The first time I seriously considered leaving the United States to travel full-time was March 2014. I was 58 years old. Two months later, I had sold or given away almost everything I owned. Three years later, I am writing this from 40,000 feet, as I fly back from my 1,167-day worldwide journey. I am different from when I left: I am a woman who trusts herself absolutely.
I am 61 and fearless.
Looking back, I marvel at the confidence it took to cancel the lease on my luxury condo, sell my sports car, end my relationship with a wonderful man (I couldn’t ask him to wait for me), close my consulting company, and resign from two board of director positions. I didn’t have a lot of money, investments, or an inheritance to fall back on, I only knew there was something missing in my life.
I had done everything I was supposed to do: raised two sons, became a successful entrepreneur, served my community and somehow lost some of me in all of it. I was living a life that no longer served me, working to pay huge bills to have the things I thought would make me happy. But they didn’t. They just shackled me to a life that wasn’t fulfilling.
I longed to simplify. I wanted to travel.
As a spiritual life coach and an energy healing practitioner, I knew I would be able to work from anywhere in the world. Using social media, I was able to create a bit of passive income as I set out on my journey.
I was living a life that no longer served me, working to pay huge bills to have the things I thought would make me happy. But they didn’t. They just shackled me to a life that wasn’t fulfilling.
In July, just four months after I decided to upend my life, I said goodbye to my sons, mother, family and friends, and spent a last bittersweet night with my boyfriend. Each goodbye broke my heart. Each goodbye was a step closer to my dream.
But that’s not to say that I wasn’t scared!
The little girl inside of me wanted to stay comfortable in the life I had created. A little voice in the back of my head was saying, “What if you’re wrong? What if you don’t like it? What if this is a whole lot harder than you think it’s going to be?

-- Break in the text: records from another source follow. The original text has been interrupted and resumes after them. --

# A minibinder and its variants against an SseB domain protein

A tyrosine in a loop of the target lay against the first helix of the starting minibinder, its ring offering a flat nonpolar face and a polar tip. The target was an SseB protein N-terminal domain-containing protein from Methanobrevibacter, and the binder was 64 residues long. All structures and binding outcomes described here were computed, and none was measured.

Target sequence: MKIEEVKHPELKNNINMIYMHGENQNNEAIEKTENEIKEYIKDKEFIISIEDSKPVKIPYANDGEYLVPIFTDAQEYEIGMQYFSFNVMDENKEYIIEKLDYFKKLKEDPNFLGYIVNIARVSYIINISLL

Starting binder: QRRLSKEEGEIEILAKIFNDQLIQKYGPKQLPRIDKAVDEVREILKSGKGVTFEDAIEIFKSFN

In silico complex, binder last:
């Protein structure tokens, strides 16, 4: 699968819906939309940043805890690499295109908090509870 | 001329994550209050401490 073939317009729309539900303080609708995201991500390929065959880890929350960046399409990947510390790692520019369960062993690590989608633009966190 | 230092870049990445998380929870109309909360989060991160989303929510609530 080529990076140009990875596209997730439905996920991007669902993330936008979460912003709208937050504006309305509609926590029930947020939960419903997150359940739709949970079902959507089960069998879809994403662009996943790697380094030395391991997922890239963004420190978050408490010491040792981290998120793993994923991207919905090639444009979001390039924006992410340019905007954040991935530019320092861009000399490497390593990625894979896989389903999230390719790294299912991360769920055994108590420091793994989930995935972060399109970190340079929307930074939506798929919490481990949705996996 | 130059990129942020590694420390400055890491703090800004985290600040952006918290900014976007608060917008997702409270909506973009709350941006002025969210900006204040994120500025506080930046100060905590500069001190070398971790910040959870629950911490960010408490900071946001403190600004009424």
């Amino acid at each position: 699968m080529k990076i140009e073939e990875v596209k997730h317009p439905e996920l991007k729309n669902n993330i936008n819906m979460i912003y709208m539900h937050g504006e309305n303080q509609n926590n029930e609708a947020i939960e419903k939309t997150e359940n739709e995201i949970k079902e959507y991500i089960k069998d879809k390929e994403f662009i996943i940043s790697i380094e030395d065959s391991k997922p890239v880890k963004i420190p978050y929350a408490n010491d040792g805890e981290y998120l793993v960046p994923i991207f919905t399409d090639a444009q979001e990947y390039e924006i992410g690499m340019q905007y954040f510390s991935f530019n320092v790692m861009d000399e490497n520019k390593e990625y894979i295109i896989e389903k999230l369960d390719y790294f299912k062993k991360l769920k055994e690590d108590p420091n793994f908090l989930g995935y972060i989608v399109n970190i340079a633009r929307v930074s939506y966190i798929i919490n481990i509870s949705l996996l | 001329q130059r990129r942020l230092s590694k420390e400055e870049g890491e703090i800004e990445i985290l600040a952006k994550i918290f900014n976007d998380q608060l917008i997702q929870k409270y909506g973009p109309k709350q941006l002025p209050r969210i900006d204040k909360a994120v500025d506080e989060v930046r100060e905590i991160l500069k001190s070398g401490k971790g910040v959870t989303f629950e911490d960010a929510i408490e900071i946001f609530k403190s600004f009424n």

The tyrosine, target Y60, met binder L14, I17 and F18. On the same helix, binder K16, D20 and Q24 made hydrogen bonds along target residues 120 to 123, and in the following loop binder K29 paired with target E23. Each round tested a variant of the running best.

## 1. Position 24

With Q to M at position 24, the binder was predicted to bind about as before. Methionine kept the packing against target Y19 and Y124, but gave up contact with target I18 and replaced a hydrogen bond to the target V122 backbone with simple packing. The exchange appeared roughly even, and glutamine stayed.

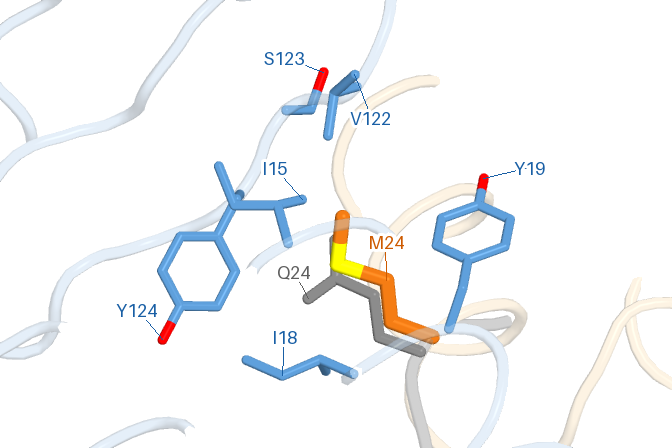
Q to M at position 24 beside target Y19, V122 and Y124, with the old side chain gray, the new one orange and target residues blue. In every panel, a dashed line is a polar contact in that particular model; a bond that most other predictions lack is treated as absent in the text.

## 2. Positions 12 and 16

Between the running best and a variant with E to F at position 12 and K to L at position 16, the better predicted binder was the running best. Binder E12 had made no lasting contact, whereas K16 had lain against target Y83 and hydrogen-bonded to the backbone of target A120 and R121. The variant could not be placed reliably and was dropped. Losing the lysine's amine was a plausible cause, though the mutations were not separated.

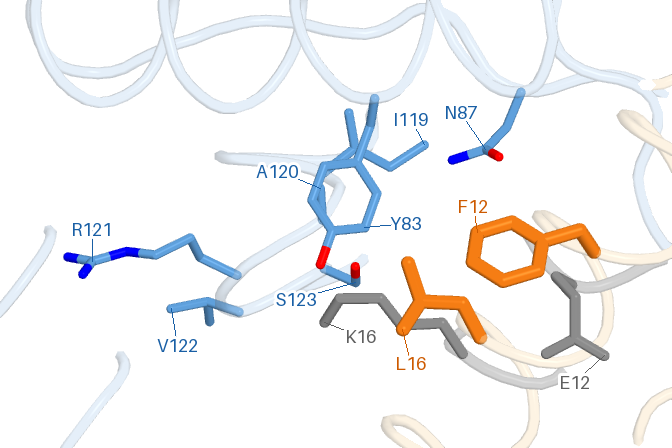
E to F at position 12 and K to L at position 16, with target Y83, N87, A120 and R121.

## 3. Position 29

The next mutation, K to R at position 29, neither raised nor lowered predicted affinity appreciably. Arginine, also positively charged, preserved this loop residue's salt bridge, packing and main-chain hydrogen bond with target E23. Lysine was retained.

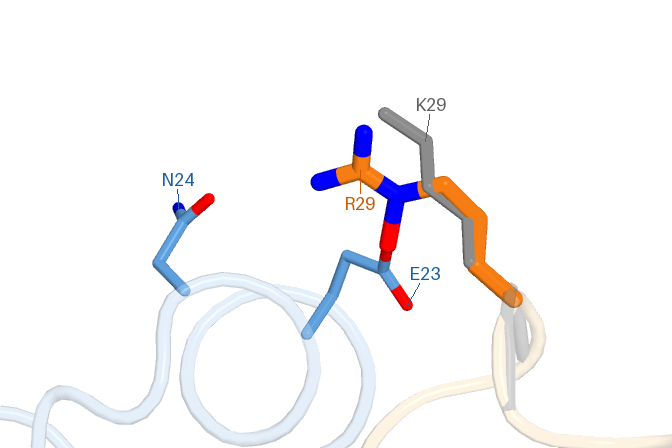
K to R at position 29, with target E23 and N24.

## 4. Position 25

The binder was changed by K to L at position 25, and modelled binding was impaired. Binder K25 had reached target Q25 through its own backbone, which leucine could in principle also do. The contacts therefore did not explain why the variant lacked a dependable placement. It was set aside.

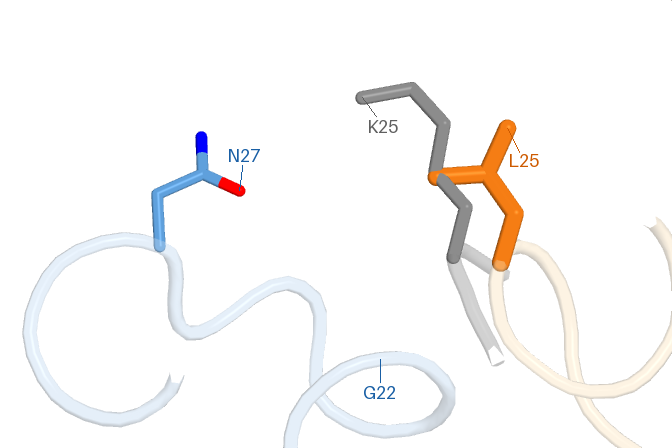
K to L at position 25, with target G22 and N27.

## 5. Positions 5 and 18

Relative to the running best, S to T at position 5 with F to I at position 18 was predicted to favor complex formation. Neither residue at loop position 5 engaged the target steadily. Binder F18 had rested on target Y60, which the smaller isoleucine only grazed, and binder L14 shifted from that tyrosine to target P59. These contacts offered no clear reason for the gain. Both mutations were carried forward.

What if this is a huge mistake?” Still, I had to do it.
That first year, I explored twelve countries in Europe and volunteered in Bosnia excavating the world’s largest pyramids. For the next 18 months, I lived in The Sacred Valley of Peru’s Andean highlands, investigated the ruins of Bolivia, drove all over southern Mexico, and worked as a guide for a spiritual healer in Brazil. Then I spent six months in South Africa, visiting ancient structures from Nelspruit to Cape Town. I experienced miracles and unexplained occurrences. From there, I traveled to Asia, visiting six countries. I especially loved Thailand.
In the last three years, I’ve experienced so many different events and emotions. There were times that I was nearly out of money. There were times that I felt deeply alone. There were times that I looked up to realize that I was in physical danger. But there was also joy — oh so much joy.

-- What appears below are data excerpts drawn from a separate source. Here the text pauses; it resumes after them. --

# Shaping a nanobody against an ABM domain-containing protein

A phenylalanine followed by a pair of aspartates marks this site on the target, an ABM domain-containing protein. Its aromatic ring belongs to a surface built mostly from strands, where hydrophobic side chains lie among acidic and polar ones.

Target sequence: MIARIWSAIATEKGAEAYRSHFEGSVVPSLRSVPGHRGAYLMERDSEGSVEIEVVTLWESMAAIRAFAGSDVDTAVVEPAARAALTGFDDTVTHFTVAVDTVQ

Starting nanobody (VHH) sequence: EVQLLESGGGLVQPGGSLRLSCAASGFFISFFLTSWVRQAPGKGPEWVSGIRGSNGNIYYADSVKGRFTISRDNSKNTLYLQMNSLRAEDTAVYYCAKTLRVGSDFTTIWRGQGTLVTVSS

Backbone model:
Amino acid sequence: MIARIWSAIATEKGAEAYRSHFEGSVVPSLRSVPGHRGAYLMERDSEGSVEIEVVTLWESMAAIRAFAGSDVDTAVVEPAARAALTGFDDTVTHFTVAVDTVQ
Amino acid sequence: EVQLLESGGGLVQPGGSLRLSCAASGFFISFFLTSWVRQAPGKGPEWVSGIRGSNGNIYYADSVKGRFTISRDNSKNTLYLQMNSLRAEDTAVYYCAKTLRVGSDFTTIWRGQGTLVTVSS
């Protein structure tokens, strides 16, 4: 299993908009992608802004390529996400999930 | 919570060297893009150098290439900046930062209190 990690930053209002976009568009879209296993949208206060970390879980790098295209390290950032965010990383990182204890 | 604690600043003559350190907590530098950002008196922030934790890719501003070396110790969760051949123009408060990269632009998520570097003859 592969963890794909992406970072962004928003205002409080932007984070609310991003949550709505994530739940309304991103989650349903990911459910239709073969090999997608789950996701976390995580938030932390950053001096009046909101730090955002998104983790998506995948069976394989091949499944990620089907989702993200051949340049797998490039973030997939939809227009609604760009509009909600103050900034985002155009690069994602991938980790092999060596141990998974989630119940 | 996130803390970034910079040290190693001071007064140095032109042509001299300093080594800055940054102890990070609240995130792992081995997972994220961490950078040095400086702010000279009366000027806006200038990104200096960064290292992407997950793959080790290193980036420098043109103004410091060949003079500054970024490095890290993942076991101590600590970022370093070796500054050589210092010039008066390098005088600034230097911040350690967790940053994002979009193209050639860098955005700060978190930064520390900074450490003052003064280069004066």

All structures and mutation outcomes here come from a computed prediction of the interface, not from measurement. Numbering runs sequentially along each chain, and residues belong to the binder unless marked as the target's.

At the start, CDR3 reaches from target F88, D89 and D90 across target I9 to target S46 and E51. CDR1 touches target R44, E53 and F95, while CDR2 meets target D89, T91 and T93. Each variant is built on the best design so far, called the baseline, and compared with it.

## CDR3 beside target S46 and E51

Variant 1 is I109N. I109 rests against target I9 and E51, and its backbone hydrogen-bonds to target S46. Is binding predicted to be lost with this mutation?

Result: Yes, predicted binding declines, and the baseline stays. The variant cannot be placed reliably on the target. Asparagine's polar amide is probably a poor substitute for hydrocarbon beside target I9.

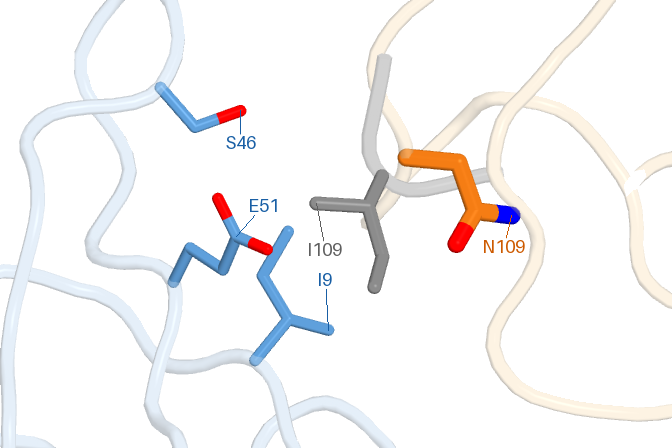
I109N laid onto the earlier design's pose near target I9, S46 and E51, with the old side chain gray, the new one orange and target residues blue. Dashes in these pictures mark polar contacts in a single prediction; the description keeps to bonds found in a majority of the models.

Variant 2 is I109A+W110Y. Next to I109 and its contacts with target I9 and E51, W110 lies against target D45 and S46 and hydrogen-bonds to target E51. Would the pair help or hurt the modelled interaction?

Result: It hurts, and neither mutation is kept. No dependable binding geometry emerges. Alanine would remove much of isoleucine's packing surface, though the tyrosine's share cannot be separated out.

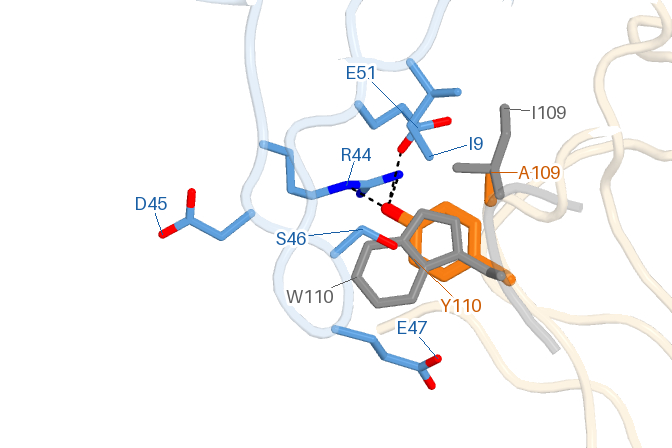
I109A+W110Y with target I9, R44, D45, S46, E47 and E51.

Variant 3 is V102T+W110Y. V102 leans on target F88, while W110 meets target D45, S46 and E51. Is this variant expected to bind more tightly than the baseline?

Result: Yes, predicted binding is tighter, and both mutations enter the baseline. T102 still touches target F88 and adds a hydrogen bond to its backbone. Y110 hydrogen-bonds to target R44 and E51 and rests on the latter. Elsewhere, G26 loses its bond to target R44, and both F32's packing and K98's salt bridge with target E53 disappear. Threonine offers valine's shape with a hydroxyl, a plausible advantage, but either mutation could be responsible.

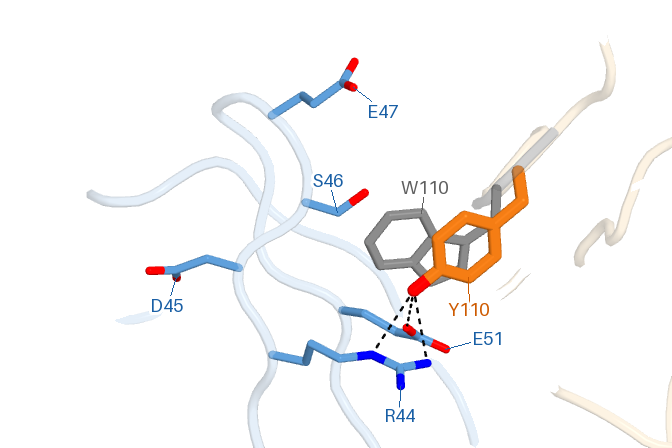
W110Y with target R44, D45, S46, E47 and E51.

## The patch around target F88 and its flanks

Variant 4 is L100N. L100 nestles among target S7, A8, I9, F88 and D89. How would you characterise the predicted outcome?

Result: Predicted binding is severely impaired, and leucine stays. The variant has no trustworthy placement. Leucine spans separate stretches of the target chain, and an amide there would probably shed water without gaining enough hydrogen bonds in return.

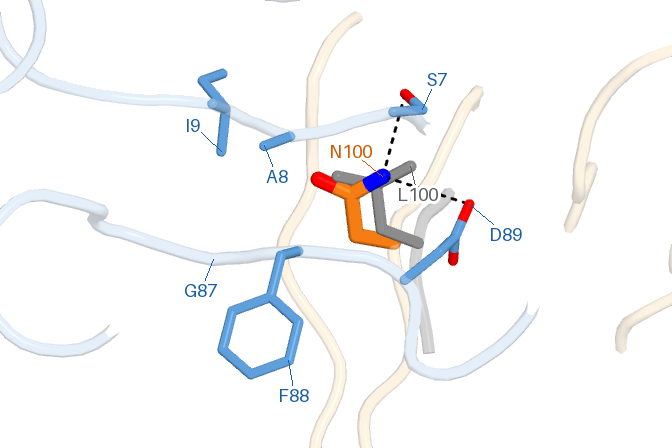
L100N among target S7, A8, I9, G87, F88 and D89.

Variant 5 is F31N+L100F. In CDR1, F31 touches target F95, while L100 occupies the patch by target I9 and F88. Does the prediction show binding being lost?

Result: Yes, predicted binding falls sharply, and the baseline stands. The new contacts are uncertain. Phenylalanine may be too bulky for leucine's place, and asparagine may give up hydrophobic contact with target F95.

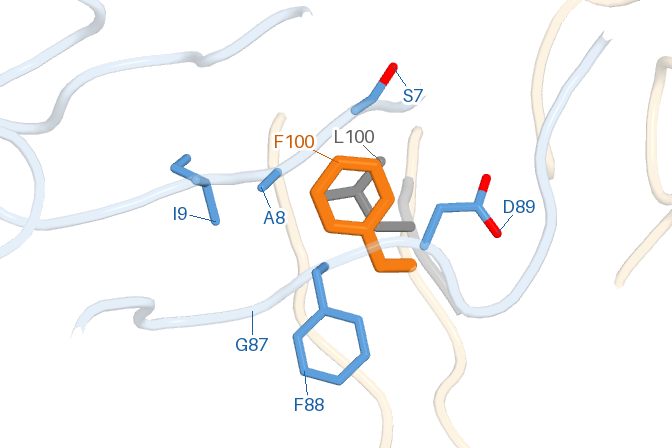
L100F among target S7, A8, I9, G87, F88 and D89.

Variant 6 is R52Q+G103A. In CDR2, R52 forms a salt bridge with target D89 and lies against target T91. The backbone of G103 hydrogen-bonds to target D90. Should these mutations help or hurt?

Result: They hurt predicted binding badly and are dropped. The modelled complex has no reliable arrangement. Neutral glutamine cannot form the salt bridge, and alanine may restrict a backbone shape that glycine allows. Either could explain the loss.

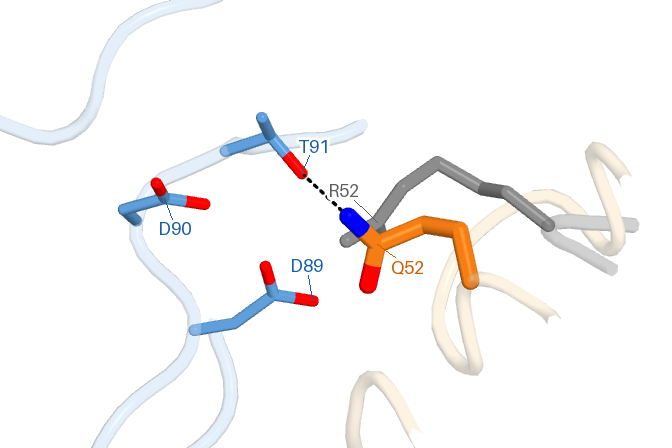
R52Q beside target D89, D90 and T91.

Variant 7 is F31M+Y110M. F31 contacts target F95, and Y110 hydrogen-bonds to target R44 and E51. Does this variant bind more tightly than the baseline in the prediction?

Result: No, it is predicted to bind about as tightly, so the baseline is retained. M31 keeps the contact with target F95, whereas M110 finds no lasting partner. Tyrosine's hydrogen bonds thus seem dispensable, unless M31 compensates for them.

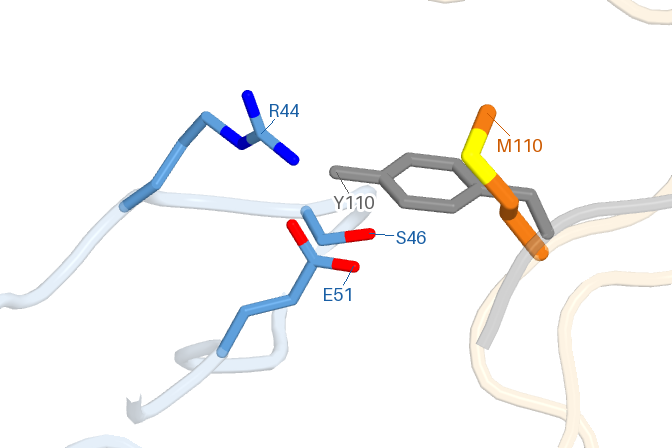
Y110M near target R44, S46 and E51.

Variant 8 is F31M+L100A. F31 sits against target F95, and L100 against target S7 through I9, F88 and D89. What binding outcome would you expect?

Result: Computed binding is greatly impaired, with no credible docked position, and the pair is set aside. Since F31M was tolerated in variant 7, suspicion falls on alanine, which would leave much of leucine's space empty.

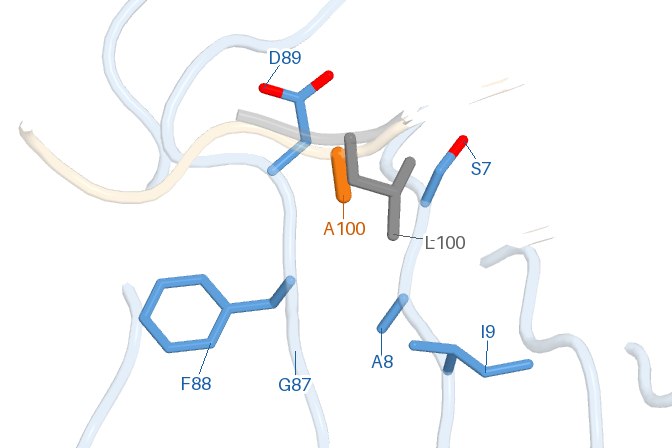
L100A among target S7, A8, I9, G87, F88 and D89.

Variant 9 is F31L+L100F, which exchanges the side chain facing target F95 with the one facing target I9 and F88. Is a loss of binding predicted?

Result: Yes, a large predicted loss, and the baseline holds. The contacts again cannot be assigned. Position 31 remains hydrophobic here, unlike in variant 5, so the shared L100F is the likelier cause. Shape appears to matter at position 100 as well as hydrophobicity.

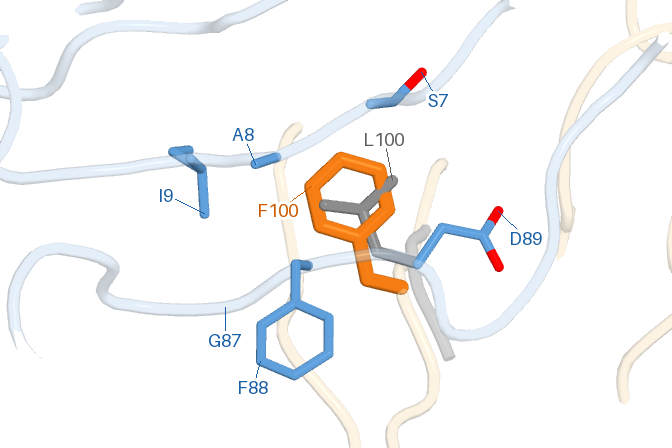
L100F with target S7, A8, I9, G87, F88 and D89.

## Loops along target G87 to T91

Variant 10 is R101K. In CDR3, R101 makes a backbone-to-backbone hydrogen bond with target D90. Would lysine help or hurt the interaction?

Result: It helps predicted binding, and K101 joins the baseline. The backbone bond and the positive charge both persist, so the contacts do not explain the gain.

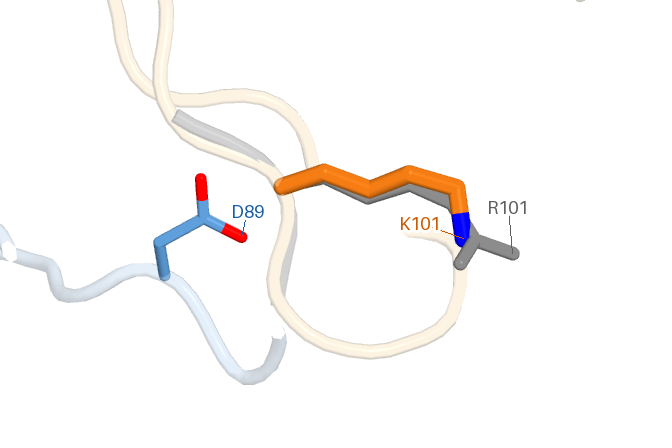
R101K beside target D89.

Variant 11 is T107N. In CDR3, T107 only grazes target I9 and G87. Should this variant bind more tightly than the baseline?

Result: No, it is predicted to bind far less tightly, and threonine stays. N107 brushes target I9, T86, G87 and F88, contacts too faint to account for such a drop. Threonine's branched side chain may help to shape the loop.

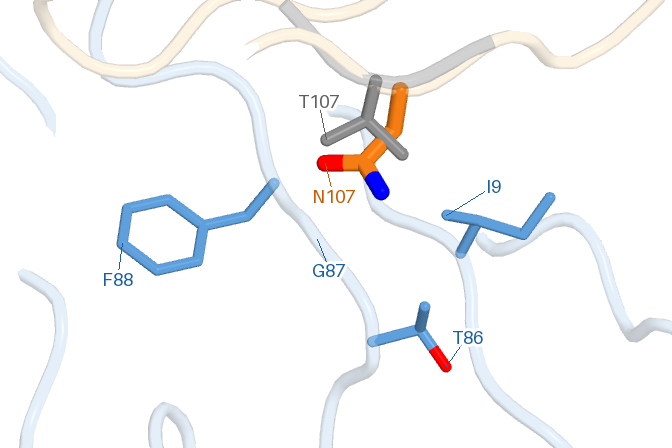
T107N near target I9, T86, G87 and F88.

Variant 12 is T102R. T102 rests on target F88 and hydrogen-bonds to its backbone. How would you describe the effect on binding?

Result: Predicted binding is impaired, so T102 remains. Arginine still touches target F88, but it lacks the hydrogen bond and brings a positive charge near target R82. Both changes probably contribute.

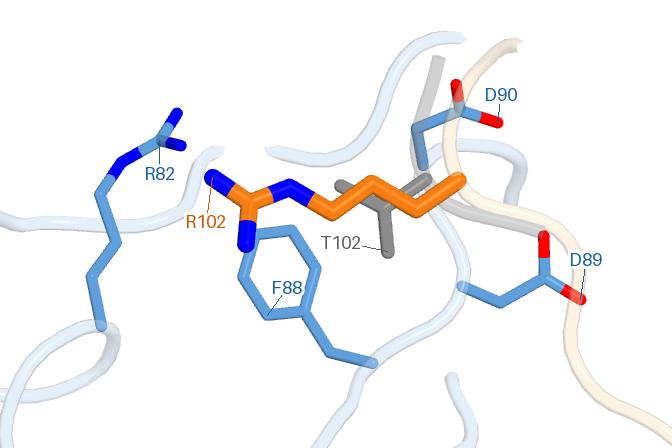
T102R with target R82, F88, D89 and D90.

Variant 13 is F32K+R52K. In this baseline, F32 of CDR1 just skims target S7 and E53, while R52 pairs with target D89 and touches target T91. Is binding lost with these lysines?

Fourteen months into my journey, while I was in Brazil working for the spiritual healer, I met a young Swiss woman with breast cancer that had spread to her bones. She looked healthy but was in tremendous pain. She’d been told that she would die soon, so she’d come from Switzerland to see the famous healer. I guided the woman through her journey with the healer, and her health improved. Three years later, she is alive and thriving. I had many similar experiences, and though it pained me to see people suffering, it was so gratifying to know that I was playing a significant role in their healing.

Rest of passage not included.